I seldom end up going back to thoughts of my teenage fling, how it happened and why it happened. I simply find myself thinking about her every now and then, to which how we ended up in what I'd call a series of confusion and conflict. When I first met her, we were but tense towards each other like Batman and Poison Ivy minus the fights. But it was a rather tense relationship especially when puberty struck big time and we were both, really starting to fall for each other but I had other interests.
Superficiality struck during that time. I thought to myself she is pretty, she is sexy, she's got really smooth skin... she's really gorgeous. Beneath her hot visage, she was also a flirt as she initiated our flirtations. It all started on the -ber months which she soon decided to break some rules. She soon started to pursue me, flirt with me and everything was really should I give in or not? It was a hard to resist temptation... she was hot and available... I was brokenhearted (or so I thought) and I would admit, even being near her burns my senses.

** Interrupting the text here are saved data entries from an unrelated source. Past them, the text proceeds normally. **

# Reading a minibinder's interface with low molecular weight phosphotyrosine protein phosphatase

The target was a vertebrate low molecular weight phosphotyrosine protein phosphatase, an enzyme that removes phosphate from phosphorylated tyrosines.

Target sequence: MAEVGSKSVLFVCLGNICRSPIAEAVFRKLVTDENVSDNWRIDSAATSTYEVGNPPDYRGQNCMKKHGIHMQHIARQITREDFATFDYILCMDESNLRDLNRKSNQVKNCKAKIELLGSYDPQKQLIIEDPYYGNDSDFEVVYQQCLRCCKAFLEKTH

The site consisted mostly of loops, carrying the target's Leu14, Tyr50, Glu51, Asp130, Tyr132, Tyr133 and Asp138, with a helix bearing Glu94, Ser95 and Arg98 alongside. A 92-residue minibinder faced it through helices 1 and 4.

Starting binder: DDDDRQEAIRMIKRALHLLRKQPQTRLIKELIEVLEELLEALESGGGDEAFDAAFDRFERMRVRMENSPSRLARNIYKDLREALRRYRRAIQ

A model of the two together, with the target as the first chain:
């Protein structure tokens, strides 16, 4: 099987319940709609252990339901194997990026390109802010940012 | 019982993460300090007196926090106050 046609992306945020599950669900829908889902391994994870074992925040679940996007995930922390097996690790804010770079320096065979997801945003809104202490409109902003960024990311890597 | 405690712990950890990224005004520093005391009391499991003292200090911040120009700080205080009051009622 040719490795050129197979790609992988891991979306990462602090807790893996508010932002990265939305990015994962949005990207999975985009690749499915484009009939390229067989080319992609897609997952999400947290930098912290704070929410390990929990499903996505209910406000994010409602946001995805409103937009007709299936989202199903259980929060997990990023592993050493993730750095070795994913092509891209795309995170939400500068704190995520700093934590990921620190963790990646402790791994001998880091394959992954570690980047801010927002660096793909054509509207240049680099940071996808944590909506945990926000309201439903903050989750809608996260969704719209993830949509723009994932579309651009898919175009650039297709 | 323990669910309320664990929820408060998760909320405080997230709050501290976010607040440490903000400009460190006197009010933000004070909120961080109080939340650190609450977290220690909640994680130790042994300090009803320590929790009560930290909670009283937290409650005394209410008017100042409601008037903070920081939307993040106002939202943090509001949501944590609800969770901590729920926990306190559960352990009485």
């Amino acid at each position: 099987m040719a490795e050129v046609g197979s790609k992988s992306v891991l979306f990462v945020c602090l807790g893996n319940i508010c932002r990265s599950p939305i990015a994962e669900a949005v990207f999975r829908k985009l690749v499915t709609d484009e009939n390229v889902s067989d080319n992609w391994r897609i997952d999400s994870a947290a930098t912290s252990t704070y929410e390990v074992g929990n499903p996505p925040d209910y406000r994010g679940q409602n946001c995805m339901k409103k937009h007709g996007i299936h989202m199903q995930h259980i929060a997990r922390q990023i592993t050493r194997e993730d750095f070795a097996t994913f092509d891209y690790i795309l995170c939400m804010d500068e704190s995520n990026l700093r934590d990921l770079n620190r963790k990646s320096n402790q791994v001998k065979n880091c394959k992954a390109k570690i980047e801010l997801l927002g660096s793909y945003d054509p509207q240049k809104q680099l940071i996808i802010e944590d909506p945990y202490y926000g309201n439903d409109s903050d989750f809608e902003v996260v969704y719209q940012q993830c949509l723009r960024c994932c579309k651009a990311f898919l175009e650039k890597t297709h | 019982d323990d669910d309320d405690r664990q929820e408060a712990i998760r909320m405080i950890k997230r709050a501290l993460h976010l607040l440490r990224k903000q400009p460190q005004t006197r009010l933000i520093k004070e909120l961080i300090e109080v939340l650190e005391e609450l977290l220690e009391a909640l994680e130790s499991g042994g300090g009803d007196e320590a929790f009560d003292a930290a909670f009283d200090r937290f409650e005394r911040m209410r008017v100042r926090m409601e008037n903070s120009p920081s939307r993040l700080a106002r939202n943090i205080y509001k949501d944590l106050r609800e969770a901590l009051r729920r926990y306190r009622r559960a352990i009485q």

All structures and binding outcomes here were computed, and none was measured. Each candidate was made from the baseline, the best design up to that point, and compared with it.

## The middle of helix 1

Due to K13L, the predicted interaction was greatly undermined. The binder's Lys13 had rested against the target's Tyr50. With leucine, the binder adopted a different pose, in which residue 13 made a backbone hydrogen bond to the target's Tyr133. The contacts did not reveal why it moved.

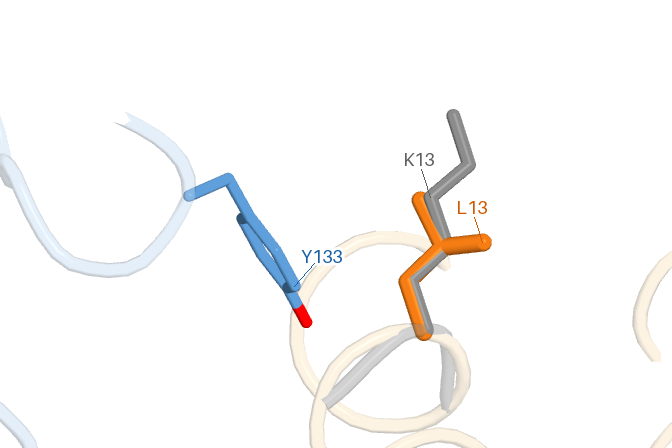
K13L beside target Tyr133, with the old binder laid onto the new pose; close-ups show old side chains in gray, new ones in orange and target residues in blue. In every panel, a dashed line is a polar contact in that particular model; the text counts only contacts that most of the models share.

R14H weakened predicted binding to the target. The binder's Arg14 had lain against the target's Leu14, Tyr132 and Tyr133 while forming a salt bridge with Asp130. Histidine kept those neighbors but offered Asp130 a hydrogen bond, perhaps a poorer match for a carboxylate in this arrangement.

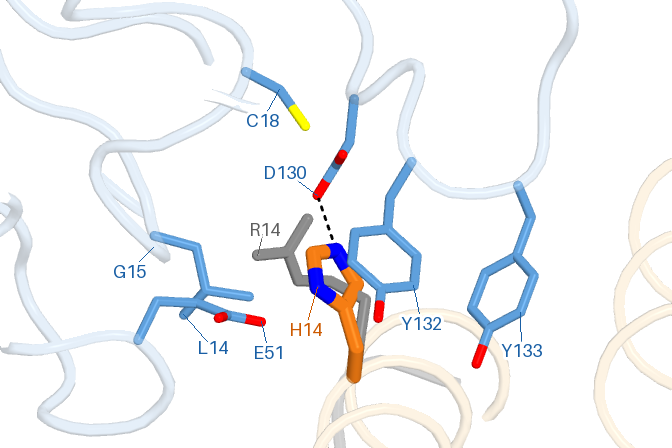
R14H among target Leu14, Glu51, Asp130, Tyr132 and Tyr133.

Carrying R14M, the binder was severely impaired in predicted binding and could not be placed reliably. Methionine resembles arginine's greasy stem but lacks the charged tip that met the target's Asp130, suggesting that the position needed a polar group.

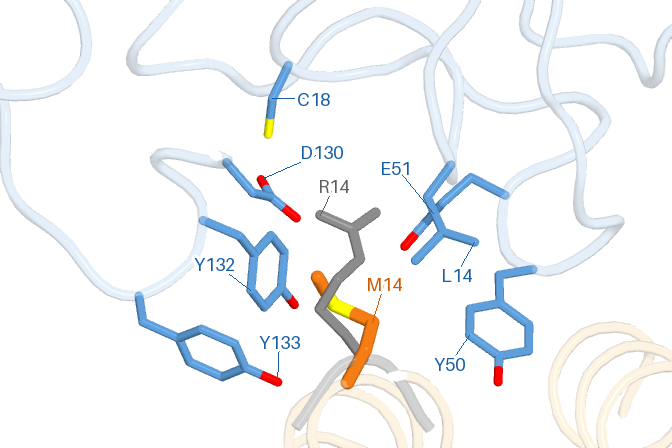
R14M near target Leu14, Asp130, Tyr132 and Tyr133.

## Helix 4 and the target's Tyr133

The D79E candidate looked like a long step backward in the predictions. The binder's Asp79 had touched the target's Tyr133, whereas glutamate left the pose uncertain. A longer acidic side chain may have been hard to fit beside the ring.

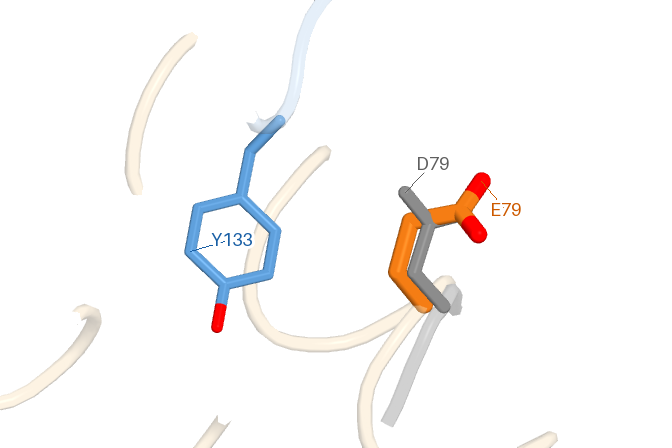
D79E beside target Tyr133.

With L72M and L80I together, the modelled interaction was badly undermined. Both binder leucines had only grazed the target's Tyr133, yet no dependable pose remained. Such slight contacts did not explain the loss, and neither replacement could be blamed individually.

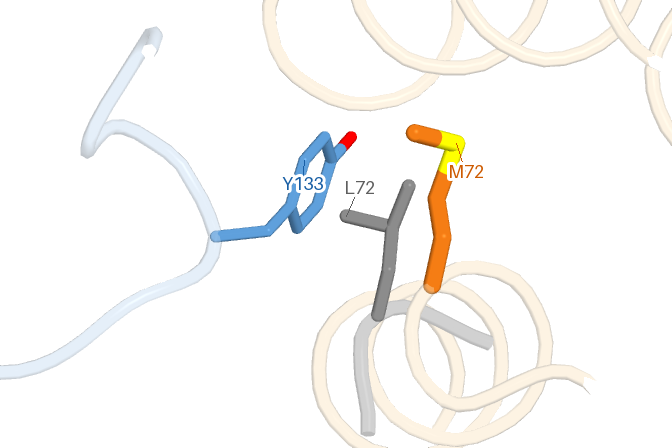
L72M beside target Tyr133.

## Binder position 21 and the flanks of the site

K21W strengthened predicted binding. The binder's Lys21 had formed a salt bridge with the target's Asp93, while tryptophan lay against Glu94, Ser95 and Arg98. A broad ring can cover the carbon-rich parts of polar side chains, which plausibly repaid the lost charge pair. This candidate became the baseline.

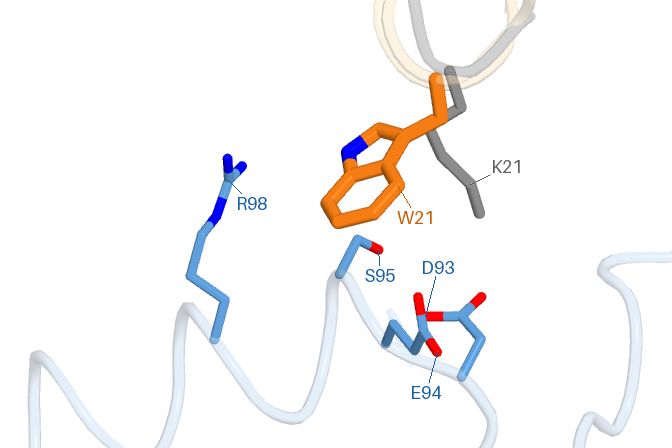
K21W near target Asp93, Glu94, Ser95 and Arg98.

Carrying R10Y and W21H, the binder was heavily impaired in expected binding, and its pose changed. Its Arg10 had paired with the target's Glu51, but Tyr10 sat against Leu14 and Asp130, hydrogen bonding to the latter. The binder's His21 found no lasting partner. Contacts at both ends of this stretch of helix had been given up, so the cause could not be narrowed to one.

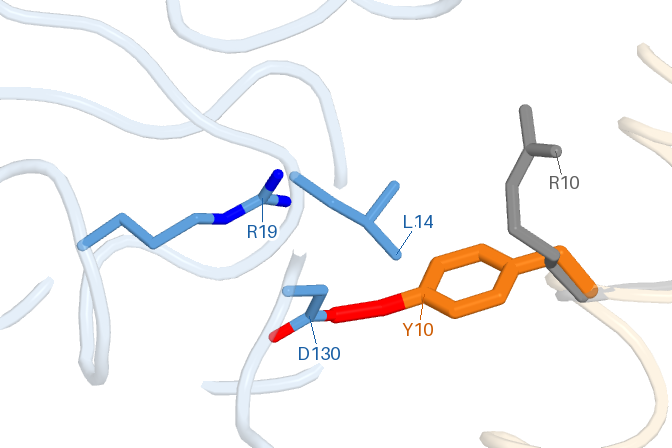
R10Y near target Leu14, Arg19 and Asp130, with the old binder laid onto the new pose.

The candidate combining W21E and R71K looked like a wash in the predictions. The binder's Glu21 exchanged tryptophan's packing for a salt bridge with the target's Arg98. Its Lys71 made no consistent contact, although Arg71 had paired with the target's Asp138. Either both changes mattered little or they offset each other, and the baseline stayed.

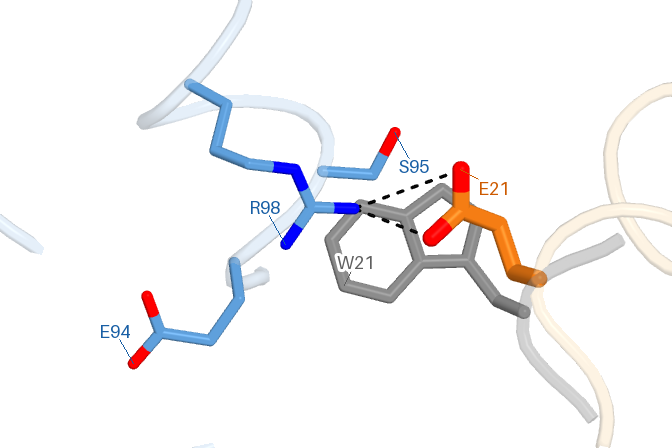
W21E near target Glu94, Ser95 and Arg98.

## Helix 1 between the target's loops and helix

December came, she started tempting me even more with provocative questions, which left me in flames, my mind shattered... and I wanted it but I know I shouldn't. I would admit I wanted her strange present but I knew it was forbidden. February came and we both tried to hide our feelings. It was February 14 and then, my birthday came three days later. I would admit I wanted to have her but part of me, rejected her. The passion burnt and it felt like no other, because I was really fascinated by her, even if I knew the dangers that were there. For February, the conversations we had were on us. I mean, I remembered how moments alone with me and her were subjected to green jokes. Which of course, one of the most teasing conversations we had was simply about her, me and just me and her... which kind of started a shipping that wasn't meant to last.
The passion died a bit when she got held back, I moved forward to the point I wished I would be held back, to be with her but found myself in love with another girl younger than me who she picked on, out of jealousy. Then came my courtship with my ex-girlfriend who after our break-up, tried to set me and her as a couple... but everything started to die down especially some half-Swiss hottie showed up into my life. And of course, I would believe that I wish that none of the events happened. Good thing it never became a one night stand!